🤖 AI Summary
Clinical data are inherently sparse, irregular, and modality-dependent, posing significant challenges for conventional foundation models in handling their incompleteness and uncertainty. This work proposes an uncertainty-aware medical foundation model that uniquely incorporates cognitive uncertainty modeling as a core inductive bias. Instead of point embeddings, the model represents patients through distributed latent states and leverages set-valued representations along with cross-modal consistency constraints to learn generalizable, invariant features. The framework integrates multimodal encoders with self-supervised objectives—combining reconstruction, contrastive alignment, and distributional regularization—to achieve substantial performance gains over strong baselines across diverse clinical tasks. Beyond improved predictive accuracy, the approach enhances robustness to missing data and provides better-calibrated uncertainty estimates.
📝 Abstract
Healthcare foundation models have largely followed paradigms from natural language processing and computer vision, emphasizing large scale pretraining and deterministic representations over heterogeneous clinical data.
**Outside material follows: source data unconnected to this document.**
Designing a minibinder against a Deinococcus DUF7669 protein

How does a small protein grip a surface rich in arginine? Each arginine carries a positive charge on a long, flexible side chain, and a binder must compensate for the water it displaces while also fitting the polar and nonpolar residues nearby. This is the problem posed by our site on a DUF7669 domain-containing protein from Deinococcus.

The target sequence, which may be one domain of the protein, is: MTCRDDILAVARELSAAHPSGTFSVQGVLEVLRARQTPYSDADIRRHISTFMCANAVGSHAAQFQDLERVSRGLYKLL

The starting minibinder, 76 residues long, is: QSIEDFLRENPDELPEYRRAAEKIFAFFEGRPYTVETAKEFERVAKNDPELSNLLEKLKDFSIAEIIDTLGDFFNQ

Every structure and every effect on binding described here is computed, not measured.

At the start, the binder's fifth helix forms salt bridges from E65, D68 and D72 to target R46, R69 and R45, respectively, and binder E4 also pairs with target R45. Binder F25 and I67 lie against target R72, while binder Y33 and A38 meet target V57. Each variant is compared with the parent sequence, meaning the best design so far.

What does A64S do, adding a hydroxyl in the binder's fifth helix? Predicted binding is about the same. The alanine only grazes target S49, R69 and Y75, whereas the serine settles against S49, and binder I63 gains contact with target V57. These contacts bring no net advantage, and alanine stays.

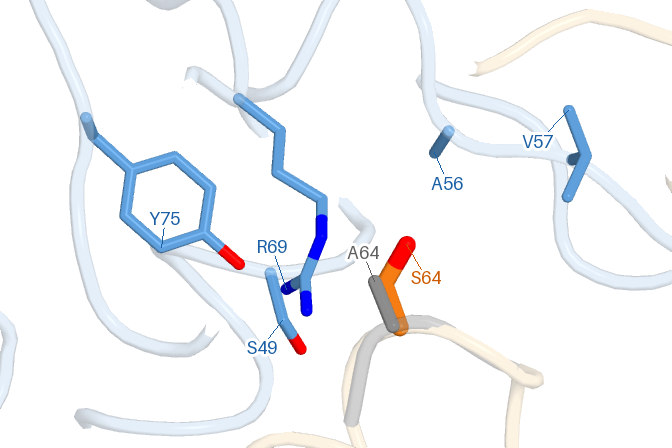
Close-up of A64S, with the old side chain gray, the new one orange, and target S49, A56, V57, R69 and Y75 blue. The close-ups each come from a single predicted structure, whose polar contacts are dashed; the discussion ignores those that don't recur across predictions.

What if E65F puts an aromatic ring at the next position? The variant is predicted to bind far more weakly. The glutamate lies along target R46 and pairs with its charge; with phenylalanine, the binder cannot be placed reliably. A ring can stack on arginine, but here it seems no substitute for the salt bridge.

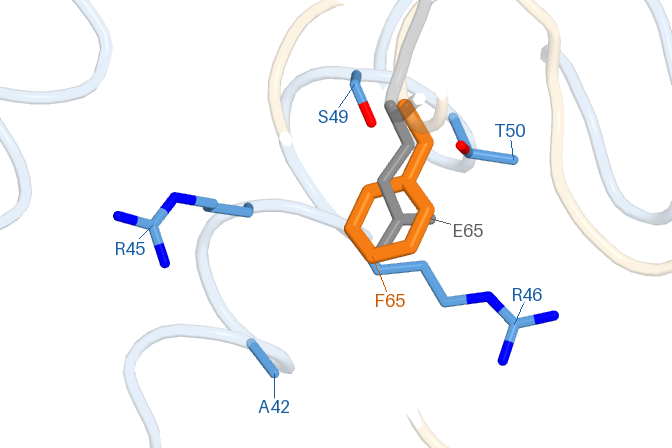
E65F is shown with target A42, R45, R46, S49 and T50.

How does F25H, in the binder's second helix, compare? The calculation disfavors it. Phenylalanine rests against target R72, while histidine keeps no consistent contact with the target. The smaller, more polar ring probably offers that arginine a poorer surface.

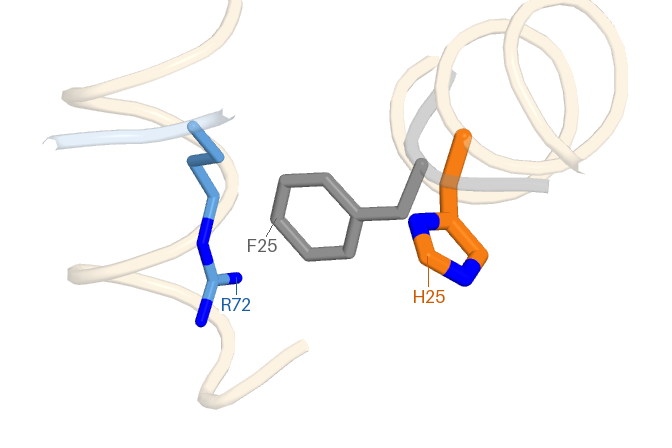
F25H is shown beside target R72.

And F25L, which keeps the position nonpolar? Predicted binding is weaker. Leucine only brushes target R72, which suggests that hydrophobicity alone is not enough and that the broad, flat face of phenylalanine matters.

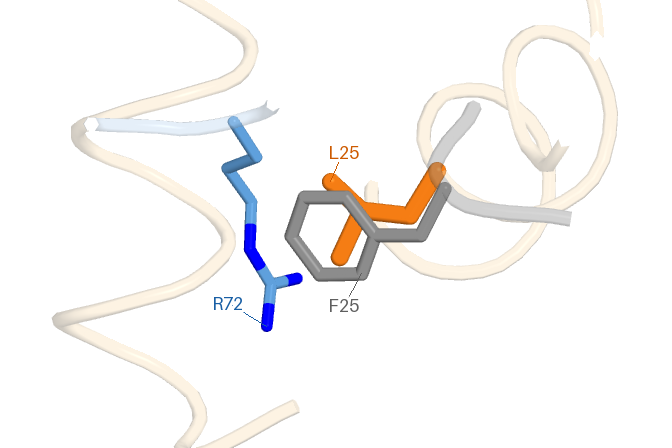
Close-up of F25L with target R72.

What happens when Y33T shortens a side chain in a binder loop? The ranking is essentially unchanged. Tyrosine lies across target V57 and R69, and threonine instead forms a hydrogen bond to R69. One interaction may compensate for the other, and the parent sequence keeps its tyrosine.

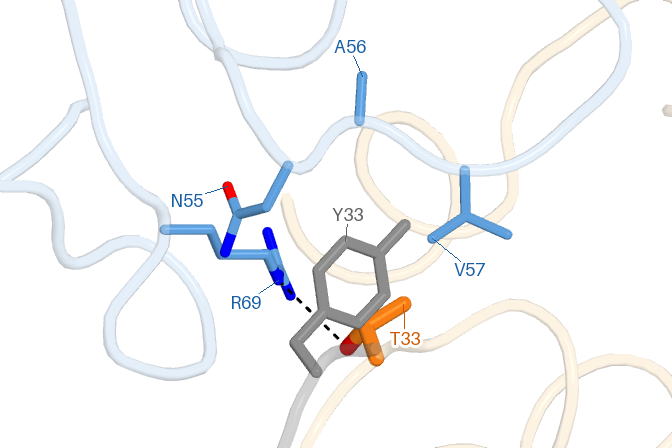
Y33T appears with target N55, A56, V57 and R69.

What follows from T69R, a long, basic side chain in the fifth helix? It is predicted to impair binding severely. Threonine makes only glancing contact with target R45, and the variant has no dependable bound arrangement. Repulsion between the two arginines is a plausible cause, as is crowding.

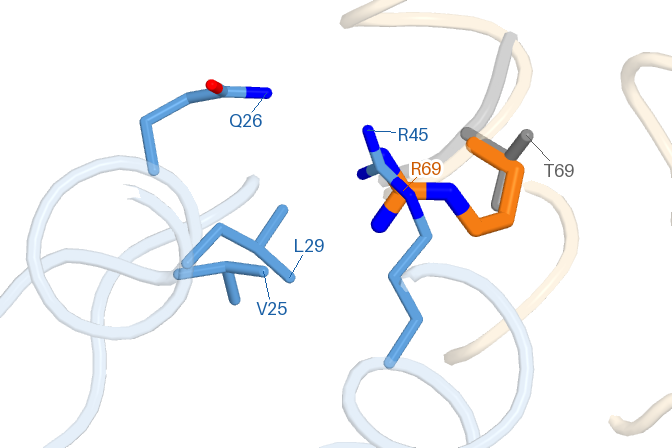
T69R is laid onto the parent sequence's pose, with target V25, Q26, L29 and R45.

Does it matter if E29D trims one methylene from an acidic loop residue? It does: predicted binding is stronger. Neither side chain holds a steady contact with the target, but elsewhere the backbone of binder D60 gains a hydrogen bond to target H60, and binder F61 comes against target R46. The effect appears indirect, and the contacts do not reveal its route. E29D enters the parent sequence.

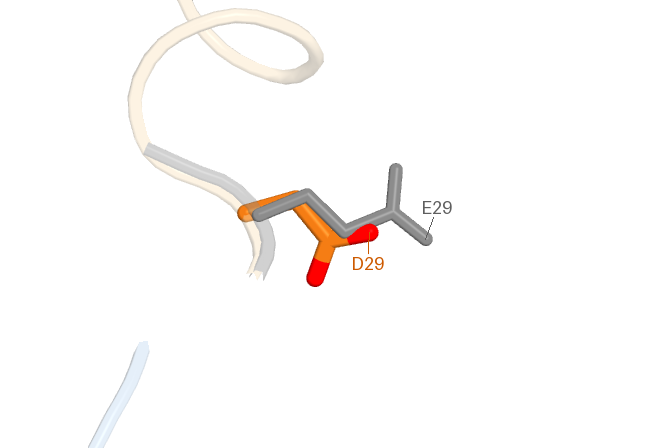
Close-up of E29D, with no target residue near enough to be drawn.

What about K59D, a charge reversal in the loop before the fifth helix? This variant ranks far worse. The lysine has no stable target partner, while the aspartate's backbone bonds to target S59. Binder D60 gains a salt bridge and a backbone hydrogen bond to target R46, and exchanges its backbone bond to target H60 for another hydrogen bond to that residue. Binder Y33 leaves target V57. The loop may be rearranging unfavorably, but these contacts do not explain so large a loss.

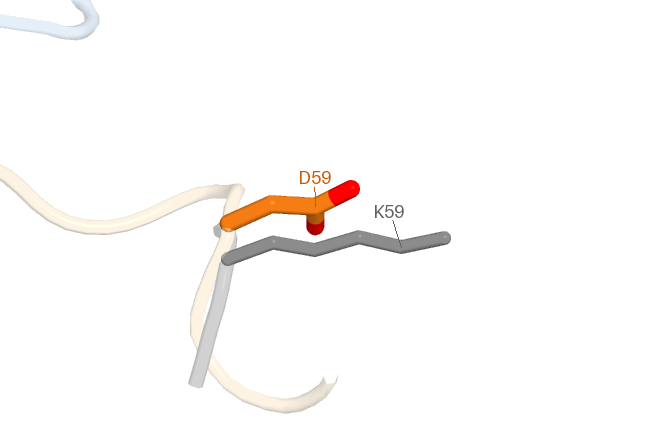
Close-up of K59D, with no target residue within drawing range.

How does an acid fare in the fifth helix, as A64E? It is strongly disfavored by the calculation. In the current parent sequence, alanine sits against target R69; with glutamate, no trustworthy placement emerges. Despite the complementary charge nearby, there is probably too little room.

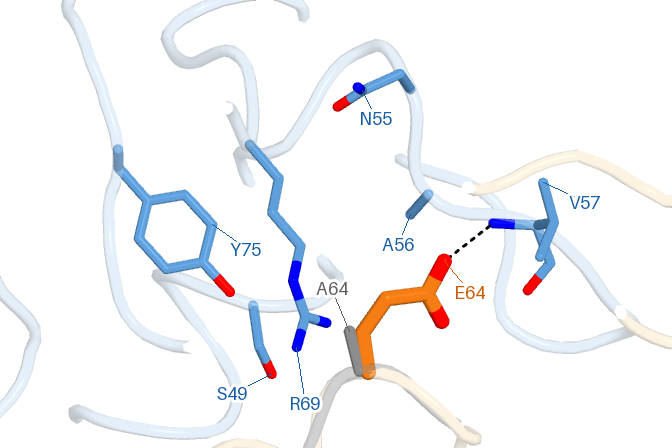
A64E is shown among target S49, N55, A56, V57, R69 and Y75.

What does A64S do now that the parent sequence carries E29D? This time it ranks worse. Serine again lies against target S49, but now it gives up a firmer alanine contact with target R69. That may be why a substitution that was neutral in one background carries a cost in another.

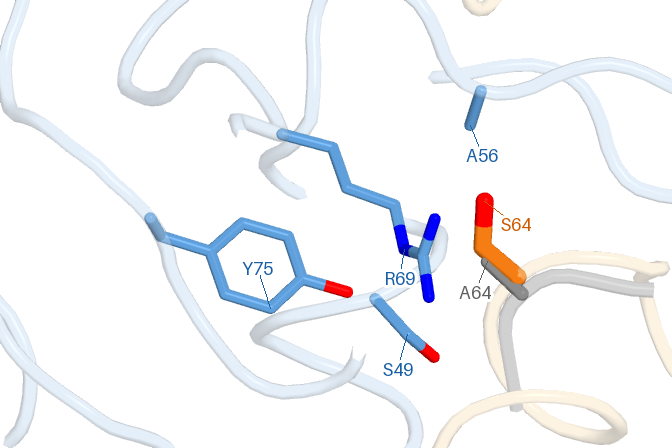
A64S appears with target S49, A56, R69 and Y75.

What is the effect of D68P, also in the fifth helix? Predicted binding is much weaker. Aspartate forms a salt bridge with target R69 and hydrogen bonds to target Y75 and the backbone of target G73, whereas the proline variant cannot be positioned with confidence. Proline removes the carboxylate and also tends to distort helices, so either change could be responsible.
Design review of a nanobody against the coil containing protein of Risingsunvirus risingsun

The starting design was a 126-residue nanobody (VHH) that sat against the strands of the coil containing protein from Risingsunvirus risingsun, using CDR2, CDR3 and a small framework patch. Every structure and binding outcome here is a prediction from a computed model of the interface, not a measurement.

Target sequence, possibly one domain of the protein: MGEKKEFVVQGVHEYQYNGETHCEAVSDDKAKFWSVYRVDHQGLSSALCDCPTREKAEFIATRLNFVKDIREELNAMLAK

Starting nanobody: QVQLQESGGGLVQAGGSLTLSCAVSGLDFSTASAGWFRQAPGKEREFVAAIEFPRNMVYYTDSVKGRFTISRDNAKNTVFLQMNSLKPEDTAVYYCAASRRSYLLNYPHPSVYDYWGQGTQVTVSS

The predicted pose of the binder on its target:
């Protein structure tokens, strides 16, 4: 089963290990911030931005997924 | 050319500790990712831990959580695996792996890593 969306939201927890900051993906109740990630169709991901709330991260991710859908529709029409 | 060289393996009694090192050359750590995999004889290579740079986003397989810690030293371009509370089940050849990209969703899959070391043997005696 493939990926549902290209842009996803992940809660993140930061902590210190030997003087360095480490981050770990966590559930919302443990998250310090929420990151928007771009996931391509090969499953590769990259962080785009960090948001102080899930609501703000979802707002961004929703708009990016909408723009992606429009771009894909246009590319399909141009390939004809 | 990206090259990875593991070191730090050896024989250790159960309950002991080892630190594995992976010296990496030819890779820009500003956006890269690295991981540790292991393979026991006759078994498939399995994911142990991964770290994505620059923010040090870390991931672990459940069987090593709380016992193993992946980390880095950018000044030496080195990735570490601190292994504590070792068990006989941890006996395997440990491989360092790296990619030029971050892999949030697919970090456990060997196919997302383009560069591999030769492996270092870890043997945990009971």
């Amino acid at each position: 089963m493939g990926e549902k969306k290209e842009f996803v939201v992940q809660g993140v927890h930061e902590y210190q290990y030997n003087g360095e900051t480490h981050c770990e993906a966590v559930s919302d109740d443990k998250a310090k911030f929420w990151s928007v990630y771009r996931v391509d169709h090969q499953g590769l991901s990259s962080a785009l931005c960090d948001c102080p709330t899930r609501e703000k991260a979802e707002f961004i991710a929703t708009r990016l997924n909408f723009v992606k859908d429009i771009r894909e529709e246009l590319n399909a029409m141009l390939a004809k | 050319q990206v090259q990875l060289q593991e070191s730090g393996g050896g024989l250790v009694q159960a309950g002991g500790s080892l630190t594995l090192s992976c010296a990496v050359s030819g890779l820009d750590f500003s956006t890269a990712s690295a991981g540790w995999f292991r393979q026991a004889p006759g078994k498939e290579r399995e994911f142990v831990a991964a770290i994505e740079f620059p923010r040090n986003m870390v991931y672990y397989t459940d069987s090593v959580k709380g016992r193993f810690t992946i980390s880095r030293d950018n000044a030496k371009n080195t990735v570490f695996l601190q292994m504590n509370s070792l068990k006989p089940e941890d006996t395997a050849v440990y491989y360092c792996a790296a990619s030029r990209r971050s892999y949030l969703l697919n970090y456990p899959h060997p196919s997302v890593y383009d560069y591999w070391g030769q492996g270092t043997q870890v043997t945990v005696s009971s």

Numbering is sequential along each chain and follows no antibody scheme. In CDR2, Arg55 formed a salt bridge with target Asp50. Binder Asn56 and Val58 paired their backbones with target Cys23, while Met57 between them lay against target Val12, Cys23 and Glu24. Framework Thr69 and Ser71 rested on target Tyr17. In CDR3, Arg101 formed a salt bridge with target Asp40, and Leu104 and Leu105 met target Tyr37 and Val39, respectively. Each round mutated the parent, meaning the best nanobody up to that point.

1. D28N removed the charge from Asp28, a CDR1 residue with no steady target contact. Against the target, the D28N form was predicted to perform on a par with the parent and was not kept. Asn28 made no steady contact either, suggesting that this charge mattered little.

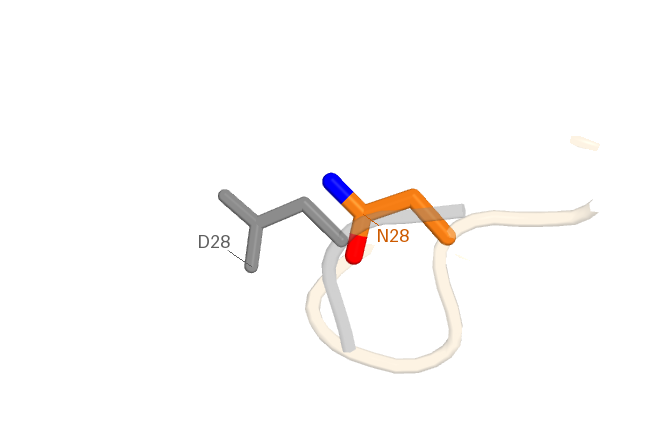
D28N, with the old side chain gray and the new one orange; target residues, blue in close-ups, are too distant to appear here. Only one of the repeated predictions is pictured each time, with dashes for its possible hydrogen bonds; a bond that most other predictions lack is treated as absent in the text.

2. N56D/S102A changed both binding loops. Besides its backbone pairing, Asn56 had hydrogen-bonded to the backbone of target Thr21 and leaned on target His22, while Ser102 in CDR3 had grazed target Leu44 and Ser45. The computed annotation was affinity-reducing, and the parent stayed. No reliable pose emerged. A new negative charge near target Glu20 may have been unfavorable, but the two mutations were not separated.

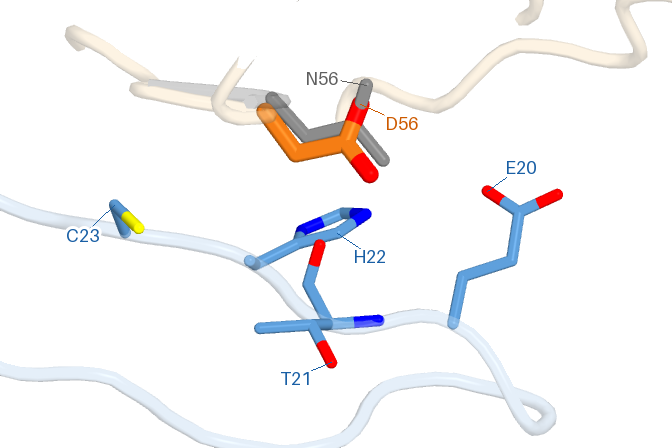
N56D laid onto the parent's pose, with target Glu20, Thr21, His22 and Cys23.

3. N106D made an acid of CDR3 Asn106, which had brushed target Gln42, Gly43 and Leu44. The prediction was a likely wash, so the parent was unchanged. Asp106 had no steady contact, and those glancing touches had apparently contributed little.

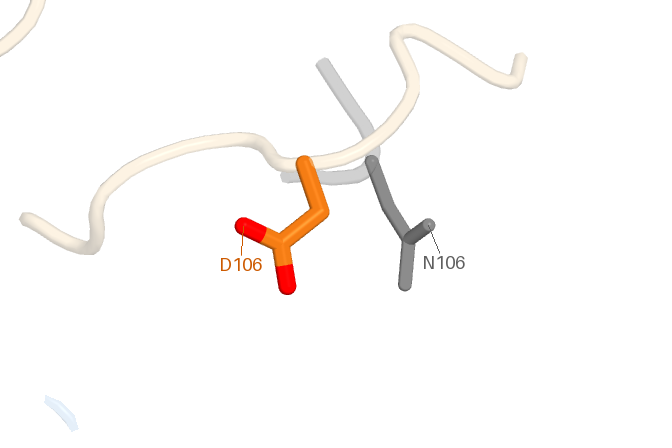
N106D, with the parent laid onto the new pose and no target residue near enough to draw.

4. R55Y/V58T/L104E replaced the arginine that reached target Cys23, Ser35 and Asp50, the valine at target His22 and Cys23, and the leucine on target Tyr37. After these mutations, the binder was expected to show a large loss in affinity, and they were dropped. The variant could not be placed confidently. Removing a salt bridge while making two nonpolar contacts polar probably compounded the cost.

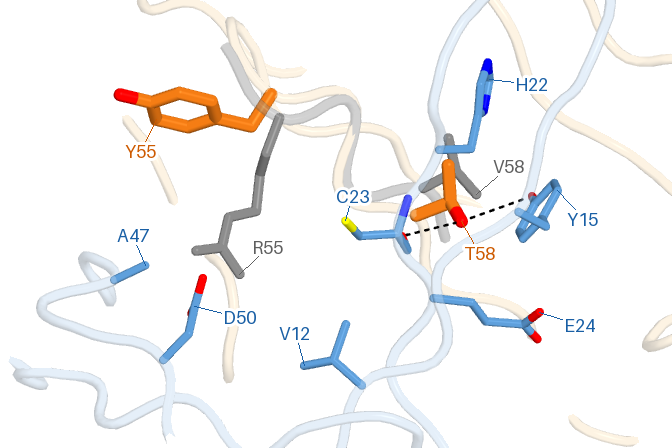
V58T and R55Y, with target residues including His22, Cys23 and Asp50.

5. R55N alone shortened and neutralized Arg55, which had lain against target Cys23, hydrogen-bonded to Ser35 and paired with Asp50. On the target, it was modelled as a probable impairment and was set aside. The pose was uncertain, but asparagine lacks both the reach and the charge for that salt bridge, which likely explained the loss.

However, clinical observations are inherently incomplete, reflecting sparse, irregular, and modality dependent measurements of an underlying physiologic state. In this work, we propose a framework for uncertainty aware foundation modeling that represents each patient not as a point embedding, but as a distribution over plausible latent states. By learning set valued representations and enforcing consistency across partial views of the same patient, the model captures what is invariantly inferable while explicitly encoding epistemic uncertainty. We integrate this formulation with multimodal encoders and scalable self supervised objectives, combining reconstruction, contrastive alignment, and distributional regularization. Across diverse clinical tasks, our approach improves predictive performance, robustness under missing data, and uncertainty calibration relative to strong baselines. These results suggest that modeling what is not observed rather than only what is constitutes a critical inductive bias for healthcare foundation models.